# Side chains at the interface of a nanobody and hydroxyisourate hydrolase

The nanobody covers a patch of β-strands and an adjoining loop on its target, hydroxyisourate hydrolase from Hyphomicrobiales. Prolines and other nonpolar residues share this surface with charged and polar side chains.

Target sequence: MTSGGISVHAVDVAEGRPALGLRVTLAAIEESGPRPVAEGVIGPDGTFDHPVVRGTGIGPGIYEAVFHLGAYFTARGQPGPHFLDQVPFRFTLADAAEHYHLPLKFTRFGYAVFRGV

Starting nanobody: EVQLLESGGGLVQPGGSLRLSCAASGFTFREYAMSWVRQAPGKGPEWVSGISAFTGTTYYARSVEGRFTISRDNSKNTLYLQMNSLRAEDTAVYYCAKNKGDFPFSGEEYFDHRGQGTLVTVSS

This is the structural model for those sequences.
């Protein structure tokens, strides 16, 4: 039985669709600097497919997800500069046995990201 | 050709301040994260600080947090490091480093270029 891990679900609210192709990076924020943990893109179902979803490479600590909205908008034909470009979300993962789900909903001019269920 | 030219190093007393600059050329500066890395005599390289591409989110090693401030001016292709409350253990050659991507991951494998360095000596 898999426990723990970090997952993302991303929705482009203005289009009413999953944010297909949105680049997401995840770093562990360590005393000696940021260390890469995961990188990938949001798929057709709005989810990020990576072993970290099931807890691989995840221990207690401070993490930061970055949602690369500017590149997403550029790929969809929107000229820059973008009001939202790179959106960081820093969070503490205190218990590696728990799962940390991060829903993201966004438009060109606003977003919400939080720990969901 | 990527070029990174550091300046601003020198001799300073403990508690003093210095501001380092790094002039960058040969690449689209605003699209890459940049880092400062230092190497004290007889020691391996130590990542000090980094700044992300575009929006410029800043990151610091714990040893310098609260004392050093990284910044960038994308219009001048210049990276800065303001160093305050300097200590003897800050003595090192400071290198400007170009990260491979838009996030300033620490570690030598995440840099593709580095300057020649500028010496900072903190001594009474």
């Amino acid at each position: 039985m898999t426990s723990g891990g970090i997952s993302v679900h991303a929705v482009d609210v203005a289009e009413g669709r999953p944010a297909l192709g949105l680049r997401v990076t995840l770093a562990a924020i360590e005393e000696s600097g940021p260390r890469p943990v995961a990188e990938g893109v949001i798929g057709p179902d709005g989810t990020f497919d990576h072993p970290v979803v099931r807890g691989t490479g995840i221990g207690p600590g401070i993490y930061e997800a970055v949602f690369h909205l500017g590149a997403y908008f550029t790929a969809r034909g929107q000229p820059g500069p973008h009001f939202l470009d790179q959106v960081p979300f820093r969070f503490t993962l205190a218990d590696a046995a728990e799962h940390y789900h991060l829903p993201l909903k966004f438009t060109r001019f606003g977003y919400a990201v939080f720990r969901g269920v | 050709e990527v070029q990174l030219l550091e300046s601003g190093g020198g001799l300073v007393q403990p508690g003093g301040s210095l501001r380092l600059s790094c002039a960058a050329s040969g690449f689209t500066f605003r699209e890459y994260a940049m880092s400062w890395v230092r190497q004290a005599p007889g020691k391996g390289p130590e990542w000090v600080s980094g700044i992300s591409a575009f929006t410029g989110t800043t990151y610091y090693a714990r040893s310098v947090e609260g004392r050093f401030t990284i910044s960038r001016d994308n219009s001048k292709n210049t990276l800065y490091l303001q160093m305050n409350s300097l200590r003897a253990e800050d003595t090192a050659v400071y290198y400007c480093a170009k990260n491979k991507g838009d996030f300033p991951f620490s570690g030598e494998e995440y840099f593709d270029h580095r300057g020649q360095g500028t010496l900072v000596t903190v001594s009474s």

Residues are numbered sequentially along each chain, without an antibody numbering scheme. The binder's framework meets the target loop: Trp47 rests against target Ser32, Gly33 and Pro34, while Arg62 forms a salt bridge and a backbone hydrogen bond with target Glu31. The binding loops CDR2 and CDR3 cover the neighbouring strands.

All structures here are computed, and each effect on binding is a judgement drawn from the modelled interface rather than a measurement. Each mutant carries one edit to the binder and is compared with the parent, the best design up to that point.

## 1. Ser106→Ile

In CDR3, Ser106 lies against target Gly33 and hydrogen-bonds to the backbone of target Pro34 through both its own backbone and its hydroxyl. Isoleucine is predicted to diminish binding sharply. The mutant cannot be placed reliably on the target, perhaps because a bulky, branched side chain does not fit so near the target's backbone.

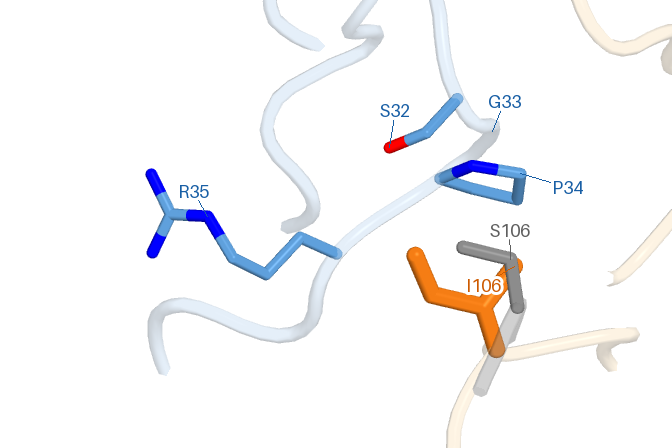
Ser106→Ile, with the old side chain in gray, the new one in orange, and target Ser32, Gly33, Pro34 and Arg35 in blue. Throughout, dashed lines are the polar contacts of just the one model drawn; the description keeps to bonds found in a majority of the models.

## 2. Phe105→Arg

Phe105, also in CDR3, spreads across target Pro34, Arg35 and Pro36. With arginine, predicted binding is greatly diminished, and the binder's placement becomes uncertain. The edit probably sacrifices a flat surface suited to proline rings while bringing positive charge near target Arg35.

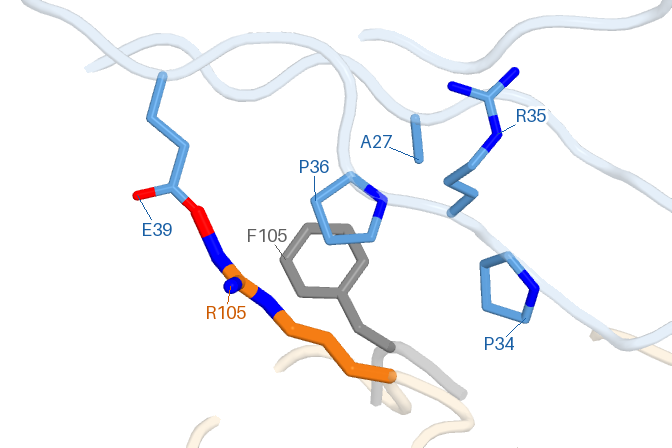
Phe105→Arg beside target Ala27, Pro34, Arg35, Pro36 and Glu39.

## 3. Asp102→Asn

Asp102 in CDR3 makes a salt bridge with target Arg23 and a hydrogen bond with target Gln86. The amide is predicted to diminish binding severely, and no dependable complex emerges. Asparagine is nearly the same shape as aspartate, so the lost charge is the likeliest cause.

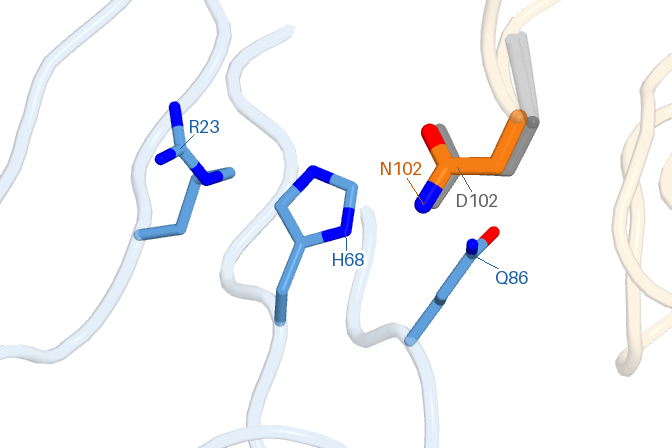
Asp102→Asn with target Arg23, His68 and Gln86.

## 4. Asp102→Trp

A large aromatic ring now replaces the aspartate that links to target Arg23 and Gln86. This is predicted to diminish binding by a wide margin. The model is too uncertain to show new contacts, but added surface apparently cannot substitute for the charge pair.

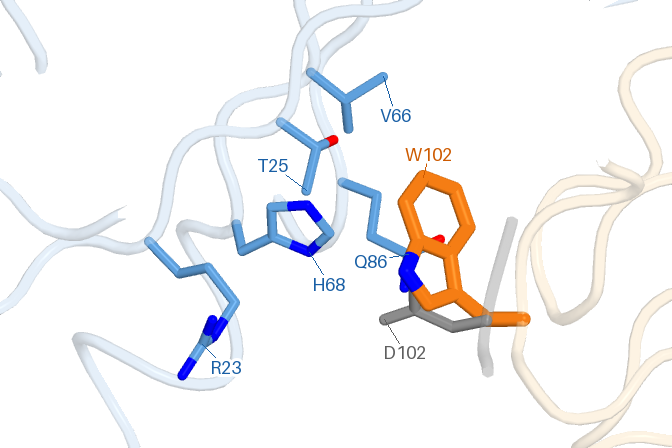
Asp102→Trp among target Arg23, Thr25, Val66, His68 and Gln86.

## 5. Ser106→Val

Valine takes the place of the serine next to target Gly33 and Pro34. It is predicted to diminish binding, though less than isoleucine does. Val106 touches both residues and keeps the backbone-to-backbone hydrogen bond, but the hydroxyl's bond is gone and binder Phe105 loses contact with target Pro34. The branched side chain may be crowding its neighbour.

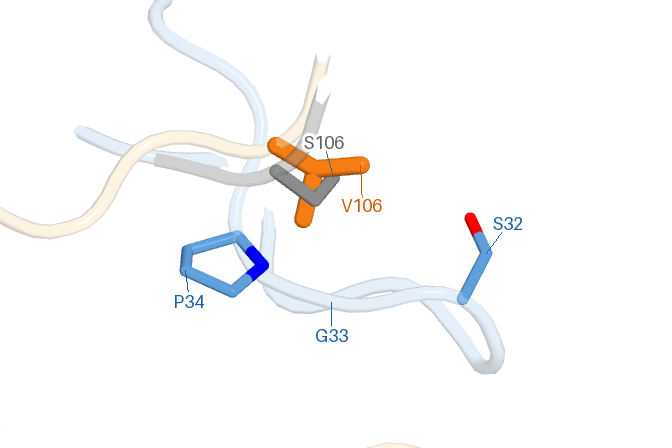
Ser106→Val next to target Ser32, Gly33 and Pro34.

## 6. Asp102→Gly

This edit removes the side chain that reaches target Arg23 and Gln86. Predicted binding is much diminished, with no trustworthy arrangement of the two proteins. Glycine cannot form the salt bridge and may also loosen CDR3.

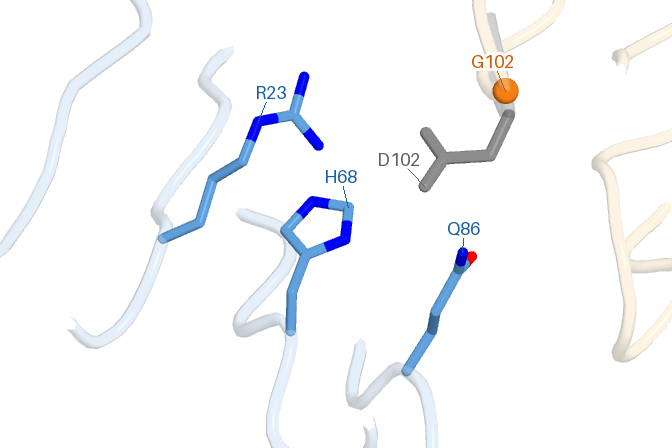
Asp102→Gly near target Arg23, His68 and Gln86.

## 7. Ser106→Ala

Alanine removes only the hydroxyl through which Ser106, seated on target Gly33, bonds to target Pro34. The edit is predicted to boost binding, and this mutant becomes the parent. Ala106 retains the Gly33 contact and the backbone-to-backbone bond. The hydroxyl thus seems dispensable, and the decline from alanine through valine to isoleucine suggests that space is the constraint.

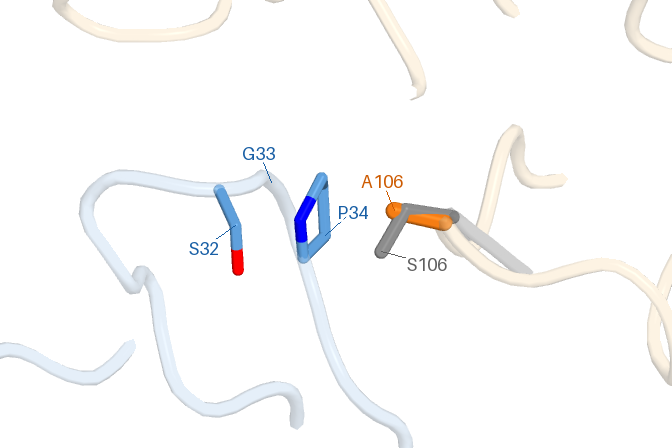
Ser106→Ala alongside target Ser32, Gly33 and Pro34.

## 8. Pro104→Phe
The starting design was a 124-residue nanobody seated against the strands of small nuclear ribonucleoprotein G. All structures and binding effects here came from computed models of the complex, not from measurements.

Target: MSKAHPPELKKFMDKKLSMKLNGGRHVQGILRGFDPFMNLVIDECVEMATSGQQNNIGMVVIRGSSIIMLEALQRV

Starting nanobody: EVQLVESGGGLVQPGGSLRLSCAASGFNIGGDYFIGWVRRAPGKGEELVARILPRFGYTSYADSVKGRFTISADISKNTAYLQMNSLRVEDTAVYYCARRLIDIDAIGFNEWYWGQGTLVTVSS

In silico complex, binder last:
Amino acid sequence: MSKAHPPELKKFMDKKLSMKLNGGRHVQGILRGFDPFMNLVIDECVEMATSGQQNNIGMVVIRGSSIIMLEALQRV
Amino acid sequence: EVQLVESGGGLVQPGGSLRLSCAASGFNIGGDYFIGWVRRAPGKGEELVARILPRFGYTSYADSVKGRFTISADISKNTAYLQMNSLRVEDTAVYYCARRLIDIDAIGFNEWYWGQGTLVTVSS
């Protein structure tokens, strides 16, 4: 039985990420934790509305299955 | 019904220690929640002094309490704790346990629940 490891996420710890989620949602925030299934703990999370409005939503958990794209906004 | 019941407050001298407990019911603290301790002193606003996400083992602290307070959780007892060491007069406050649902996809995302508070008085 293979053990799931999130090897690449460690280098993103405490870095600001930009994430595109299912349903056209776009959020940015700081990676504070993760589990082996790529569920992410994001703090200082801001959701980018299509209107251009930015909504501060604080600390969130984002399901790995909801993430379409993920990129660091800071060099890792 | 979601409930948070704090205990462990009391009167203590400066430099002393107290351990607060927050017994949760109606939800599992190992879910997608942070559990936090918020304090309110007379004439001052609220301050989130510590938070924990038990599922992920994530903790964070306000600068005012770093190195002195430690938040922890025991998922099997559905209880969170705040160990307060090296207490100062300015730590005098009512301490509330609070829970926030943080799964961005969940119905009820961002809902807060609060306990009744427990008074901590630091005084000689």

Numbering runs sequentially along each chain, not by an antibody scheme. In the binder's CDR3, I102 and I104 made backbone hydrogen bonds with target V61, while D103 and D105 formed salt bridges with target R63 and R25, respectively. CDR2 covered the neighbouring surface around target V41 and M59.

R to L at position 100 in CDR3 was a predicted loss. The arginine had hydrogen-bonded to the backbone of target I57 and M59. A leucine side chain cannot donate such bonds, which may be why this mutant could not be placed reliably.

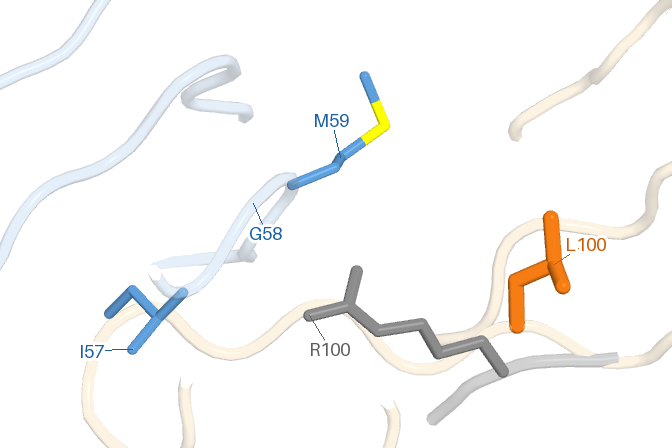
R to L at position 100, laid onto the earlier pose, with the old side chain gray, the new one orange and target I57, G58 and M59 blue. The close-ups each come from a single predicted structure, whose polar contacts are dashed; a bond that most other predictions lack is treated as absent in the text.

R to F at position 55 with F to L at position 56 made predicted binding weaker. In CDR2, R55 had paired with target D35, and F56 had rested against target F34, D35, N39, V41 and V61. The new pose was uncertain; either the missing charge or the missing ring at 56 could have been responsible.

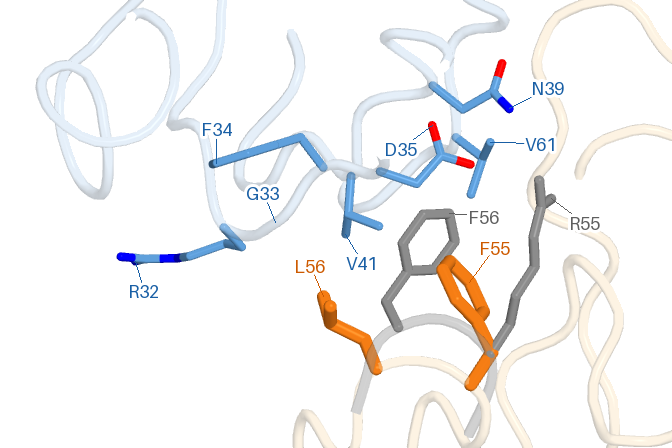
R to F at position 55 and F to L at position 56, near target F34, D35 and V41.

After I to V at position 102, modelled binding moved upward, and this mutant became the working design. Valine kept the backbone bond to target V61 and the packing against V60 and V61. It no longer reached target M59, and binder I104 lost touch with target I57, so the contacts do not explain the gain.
*****
== Your objective ==
Repeat, exactly as they stand above, the lines from the line with "The nanobody covers" to the line with "This is the", both lines included.

== The answer ==
The nanobody covers a patch of β-strands and an adjoining loop on its target, hydroxyisourate hydrolase from Hyphomicrobiales. Prolines and other nonpolar residues share this surface with charged and polar side chains.

Target sequence: MTSGGISVHAVDVAEGRPALGLRVTLAAIEESGPRPVAEGVIGPDGTFDHPVVRGTGIGPGIYEAVFHLGAYFTARGQPGPHFLDQVPFRFTLADAAEHYHLPLKFTRFGYAVFRGV

Starting nanobody: EVQLLESGGGLVQPGGSLRLSCAASGFTFREYAMSWVRQAPGKGPEWVSGISAFTGTTYYARSVEGRFTISRDNSKNTLYLQMNSLRAEDTAVYYCAKNKGDFPFSGEEYFDHRGQGTLVTVSS

This is the structural model for those sequences.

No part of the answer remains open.